[TASK INPUT — start]
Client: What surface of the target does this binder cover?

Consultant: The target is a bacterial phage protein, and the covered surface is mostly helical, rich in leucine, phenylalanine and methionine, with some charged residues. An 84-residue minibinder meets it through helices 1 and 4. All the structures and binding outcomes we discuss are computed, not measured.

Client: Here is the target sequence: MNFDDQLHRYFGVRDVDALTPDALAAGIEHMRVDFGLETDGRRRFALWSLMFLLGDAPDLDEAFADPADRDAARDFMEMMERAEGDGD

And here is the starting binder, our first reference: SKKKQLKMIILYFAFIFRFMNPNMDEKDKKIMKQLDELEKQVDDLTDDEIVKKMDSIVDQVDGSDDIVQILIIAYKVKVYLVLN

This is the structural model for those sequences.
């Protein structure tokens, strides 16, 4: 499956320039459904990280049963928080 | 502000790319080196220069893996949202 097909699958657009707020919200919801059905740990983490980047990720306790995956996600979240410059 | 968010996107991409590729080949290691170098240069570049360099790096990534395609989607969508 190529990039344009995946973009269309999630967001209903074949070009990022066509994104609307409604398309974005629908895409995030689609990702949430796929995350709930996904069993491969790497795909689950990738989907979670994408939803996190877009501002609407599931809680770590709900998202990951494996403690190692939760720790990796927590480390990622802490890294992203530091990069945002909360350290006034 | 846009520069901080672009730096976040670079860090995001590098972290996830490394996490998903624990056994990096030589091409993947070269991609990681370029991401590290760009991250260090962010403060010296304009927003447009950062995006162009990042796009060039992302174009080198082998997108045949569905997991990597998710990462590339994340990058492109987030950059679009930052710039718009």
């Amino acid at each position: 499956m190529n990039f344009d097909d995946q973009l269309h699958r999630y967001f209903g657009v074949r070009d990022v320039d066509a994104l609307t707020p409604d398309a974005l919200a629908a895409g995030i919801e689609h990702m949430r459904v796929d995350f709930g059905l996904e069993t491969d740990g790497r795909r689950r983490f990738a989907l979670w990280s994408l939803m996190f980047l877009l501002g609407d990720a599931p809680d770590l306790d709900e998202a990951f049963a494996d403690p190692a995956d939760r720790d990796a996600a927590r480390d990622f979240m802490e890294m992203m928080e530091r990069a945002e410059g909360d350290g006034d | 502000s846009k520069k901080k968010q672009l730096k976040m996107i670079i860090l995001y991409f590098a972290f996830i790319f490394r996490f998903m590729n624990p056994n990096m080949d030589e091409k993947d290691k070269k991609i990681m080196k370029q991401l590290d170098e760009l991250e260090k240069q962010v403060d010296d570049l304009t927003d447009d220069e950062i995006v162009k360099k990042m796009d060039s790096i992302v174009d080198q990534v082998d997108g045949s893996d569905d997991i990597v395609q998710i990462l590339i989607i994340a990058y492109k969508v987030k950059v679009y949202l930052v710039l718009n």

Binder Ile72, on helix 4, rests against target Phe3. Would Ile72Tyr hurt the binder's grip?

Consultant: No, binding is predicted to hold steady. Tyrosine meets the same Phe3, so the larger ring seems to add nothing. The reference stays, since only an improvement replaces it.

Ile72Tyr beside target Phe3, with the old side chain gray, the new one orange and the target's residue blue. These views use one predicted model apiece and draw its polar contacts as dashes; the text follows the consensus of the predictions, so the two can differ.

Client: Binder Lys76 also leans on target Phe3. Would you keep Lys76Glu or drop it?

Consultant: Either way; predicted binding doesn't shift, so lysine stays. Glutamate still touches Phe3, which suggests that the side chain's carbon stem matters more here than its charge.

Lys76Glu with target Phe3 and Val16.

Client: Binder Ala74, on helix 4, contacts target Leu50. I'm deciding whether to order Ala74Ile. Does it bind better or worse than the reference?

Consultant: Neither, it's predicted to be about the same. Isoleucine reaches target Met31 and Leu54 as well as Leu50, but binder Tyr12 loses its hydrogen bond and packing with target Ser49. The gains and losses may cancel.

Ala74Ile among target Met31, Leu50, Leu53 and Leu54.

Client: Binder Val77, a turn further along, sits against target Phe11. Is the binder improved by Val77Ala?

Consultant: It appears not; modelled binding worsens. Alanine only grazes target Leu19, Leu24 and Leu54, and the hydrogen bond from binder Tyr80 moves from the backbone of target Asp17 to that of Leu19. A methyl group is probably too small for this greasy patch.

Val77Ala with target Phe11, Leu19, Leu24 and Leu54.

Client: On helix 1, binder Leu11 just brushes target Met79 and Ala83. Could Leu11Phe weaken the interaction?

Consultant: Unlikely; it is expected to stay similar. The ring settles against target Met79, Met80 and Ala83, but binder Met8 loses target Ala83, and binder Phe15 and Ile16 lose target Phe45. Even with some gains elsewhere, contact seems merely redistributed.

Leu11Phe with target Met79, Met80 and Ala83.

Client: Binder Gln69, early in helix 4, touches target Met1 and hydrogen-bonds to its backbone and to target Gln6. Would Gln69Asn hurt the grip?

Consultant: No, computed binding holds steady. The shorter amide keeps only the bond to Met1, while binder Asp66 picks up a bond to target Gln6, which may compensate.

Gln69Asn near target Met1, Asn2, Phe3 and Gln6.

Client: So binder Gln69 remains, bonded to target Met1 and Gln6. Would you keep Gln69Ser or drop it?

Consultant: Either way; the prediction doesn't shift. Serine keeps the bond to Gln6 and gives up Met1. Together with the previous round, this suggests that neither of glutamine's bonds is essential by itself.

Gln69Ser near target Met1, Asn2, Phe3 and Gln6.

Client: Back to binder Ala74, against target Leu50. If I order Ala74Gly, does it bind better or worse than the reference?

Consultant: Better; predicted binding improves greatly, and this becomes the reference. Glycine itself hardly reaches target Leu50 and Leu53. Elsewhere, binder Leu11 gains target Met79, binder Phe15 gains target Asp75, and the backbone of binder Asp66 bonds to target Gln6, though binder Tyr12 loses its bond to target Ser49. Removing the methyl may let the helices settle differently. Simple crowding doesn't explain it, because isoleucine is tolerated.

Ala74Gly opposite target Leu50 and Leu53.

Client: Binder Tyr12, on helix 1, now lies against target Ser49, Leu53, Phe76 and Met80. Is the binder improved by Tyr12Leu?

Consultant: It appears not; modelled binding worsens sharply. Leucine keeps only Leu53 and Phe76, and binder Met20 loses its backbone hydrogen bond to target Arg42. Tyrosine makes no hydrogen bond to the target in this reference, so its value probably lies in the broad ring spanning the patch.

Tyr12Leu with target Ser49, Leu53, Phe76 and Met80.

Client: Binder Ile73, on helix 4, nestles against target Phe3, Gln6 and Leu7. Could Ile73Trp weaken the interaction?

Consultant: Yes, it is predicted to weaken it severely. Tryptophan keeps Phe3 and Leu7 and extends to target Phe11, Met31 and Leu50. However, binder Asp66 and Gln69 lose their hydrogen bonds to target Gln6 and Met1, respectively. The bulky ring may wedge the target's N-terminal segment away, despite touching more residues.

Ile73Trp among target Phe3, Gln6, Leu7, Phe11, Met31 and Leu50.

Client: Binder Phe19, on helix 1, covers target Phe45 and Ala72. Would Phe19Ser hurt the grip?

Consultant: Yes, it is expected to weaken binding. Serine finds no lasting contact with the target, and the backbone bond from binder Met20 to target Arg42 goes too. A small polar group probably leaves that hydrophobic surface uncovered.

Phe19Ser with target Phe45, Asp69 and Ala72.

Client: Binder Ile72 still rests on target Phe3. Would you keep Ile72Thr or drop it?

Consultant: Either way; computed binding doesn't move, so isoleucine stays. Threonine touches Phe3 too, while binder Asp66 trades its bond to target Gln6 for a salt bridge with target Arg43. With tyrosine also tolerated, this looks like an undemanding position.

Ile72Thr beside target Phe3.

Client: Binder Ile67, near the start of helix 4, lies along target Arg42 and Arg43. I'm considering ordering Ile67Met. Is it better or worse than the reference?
[TASK INPUT — finish]
### YOUR TASK:
The listing above is to be restated word for word.

### WRITTEN RESPONSE:
Client: What surface of the target does this binder cover?

Consultant: The target is a bacterial phage protein, and the covered surface is mostly helical, rich in leucine, phenylalanine and methionine, with some charged residues. An 84-residue minibinder meets it through helices 1 and 4. All the structures and binding outcomes we discuss are computed, not measured.

Client: Here is the target sequence: MNFDDQLHRYFGVRDVDALTPDALAAGIEHMRVDFGLETDGRRRFALWSLMFLLGDAPDLDEAFADPADRDAARDFMEMMERAEGDGD

And here is the starting binder, our first reference: SKKKQLKMIILYFAFIFRFMNPNMDEKDKKIMKQLDELEKQVDDLTDDEIVKKMDSIVDQVDGSDDIVQILIIAYKVKVYLVLN

This is the structural model for those sequences.
């Protein structure tokens, strides 16, 4: 499956320039459904990280049963928080 | 502000790319080196220069893996949202 097909699958657009707020919200919801059905740990983490980047990720306790995956996600979240410059 | 968010996107991409590729080949290691170098240069570049360099790096990534395609989607969508 190529990039344009995946973009269309999630967001209903074949070009990022066509994104609307409604398309974005629908895409995030689609990702949430796929995350709930996904069993491969790497795909689950990738989907979670994408939803996190877009501002609407599931809680770590709900998202990951494996403690190692939760720790990796927590480390990622802490890294992203530091990069945002909360350290006034 | 846009520069901080672009730096976040670079860090995001590098972290996830490394996490998903624990056994990096030589091409993947070269991609990681370029991401590290760009991250260090962010403060010296304009927003447009950062995006162009990042796009060039992302174009080198082998997108045949569905997991990597998710990462590339994340990058492109987030950059679009930052710039718009």
């Amino acid at each position: 499956m190529n990039f344009d097909d995946q973009l269309h699958r999630y967001f209903g657009v074949r070009d990022v320039d066509a994104l609307t707020p409604d398309a974005l919200a629908a895409g995030i919801e689609h990702m949430r459904v796929d995350f709930g059905l996904e069993t491969d740990g790497r795909r689950r983490f990738a989907l979670w990280s994408l939803m996190f980047l877009l501002g609407d990720a599931p809680d770590l306790d709900e998202a990951f049963a494996d403690p190692a995956d939760r720790d990796a996600a927590r480390d990622f979240m802490e890294m992203m928080e530091r990069a945002e410059g909360d350290g006034d | 502000s846009k520069k901080k968010q672009l730096k976040m996107i670079i860090l995001y991409f590098a972290f996830i790319f490394r996490f998903m590729n624990p056994n990096m080949d030589e091409k993947d290691k070269k991609i990681m080196k370029q991401l590290d170098e760009l991250e260090k240069q962010v403060d010296d570049l304009t927003d447009d220069e950062i995006v162009k360099k990042m796009d060039s790096i992302v174009d080198q990534v082998d997108g045949s893996d569905d997991i990597v395609q998710i990462l590339i989607i994340a990058y492109k969508v987030k950059v679009y949202l930052v710039l718009n």

Binder Ile72, on helix 4, rests against target Phe3. Would Ile72Tyr hurt the binder's grip?

Consultant: No, binding is predicted to hold steady. Tyrosine meets the same Phe3, so the larger ring seems to add nothing. The reference stays, since only an improvement replaces it.

Ile72Tyr beside target Phe3, with the old side chain gray, the new one orange and the target's residue blue. These views use one predicted model apiece and draw its polar contacts as dashes; the text follows the consensus of the predictions, so the two can differ.

Client: Binder Lys76 also leans on target Phe3. Would you keep Lys76Glu or drop it?

Consultant: Either way; predicted binding doesn't shift, so lysine stays. Glutamate still touches Phe3, which suggests that the side chain's carbon stem matters more here than its charge.

Lys76Glu with target Phe3 and Val16.

Client: Binder Ala74, on helix 4, contacts target Leu50. I'm deciding whether to order Ala74Ile. Does it bind better or worse than the reference?

Consultant: Neither, it's predicted to be about the same. Isoleucine reaches target Met31 and Leu54 as well as Leu50, but binder Tyr12 loses its hydrogen bond and packing with target Ser49. The gains and losses may cancel.

Ala74Ile among target Met31, Leu50, Leu53 and Leu54.

Client: Binder Val77, a turn further along, sits against target Phe11. Is the binder improved by Val77Ala?

Consultant: It appears not; modelled binding worsens. Alanine only grazes target Leu19, Leu24 and Leu54, and the hydrogen bond from binder Tyr80 moves from the backbone of target Asp17 to that of Leu19. A methyl group is probably too small for this greasy patch.

Val77Ala with target Phe11, Leu19, Leu24 and Leu54.

Client: On helix 1, binder Leu11 just brushes target Met79 and Ala83. Could Leu11Phe weaken the interaction?

Consultant: Unlikely; it is expected to stay similar. The ring settles against target Met79, Met80 and Ala83, but binder Met8 loses target Ala83, and binder Phe15 and Ile16 lose target Phe45. Even with some gains elsewhere, contact seems merely redistributed.

Leu11Phe with target Met79, Met80 and Ala83.

Client: Binder Gln69, early in helix 4, touches target Met1 and hydrogen-bonds to its backbone and to target Gln6. Would Gln69Asn hurt the grip?

Consultant: No, computed binding holds steady. The shorter amide keeps only the bond to Met1, while binder Asp66 picks up a bond to target Gln6, which may compensate.

Gln69Asn near target Met1, Asn2, Phe3 and Gln6.

Client: So binder Gln69 remains, bonded to target Met1 and Gln6. Would you keep Gln69Ser or drop it?

Consultant: Either way; the prediction doesn't shift. Serine keeps the bond to Gln6 and gives up Met1. Together with the previous round, this suggests that neither of glutamine's bonds is essential by itself.

Gln69Ser near target Met1, Asn2, Phe3 and Gln6.

Client: Back to binder Ala74, against target Leu50. If I order Ala74Gly, does it bind better or worse than the reference?

Consultant: Better; predicted binding improves greatly, and this becomes the reference. Glycine itself hardly reaches target Leu50 and Leu53. Elsewhere, binder Leu11 gains target Met79, binder Phe15 gains target Asp75, and the backbone of binder Asp66 bonds to target Gln6, though binder Tyr12 loses its bond to target Ser49. Removing the methyl may let the helices settle differently. Simple crowding doesn't explain it, because isoleucine is tolerated.

Ala74Gly opposite target Leu50 and Leu53.

Client: Binder Tyr12, on helix 1, now lies against target Ser49, Leu53, Phe76 and Met80. Is the binder improved by Tyr12Leu?

Consultant: It appears not; modelled binding worsens sharply. Leucine keeps only Leu53 and Phe76, and binder Met20 loses its backbone hydrogen bond to target Arg42. Tyrosine makes no hydrogen bond to the target in this reference, so its value probably lies in the broad ring spanning the patch.

Tyr12Leu with target Ser49, Leu53, Phe76 and Met80.

Client: Binder Ile73, on helix 4, nestles against target Phe3, Gln6 and Leu7. Could Ile73Trp weaken the interaction?

Consultant: Yes, it is predicted to weaken it severely. Tryptophan keeps Phe3 and Leu7 and extends to target Phe11, Met31 and Leu50. However, binder Asp66 and Gln69 lose their hydrogen bonds to target Gln6 and Met1, respectively. The bulky ring may wedge the target's N-terminal segment away, despite touching more residues.

Ile73Trp among target Phe3, Gln6, Leu7, Phe11, Met31 and Leu50.

Client: Binder Phe19, on helix 1, covers target Phe45 and Ala72. Would Phe19Ser hurt the grip?

Consultant: Yes, it is expected to weaken binding. Serine finds no lasting contact with the target, and the backbone bond from binder Met20 to target Arg42 goes too. A small polar group probably leaves that hydrophobic surface uncovered.

Phe19Ser with target Phe45, Asp69 and Ala72.

Client: Binder Ile72 still rests on target Phe3. Would you keep Ile72Thr or drop it?

Consultant: Either way; computed binding doesn't move, so isoleucine stays. Threonine touches Phe3 too, while binder Asp66 trades its bond to target Gln6 for a salt bridge with target Arg43. With tyrosine also tolerated, this looks like an undemanding position.

Ile72Thr beside target Phe3.

Client: Binder Ile67, near the start of helix 4, lies along target Arg42 and Arg43. I'm considering ordering Ile67Met. Is it better or worse than the reference?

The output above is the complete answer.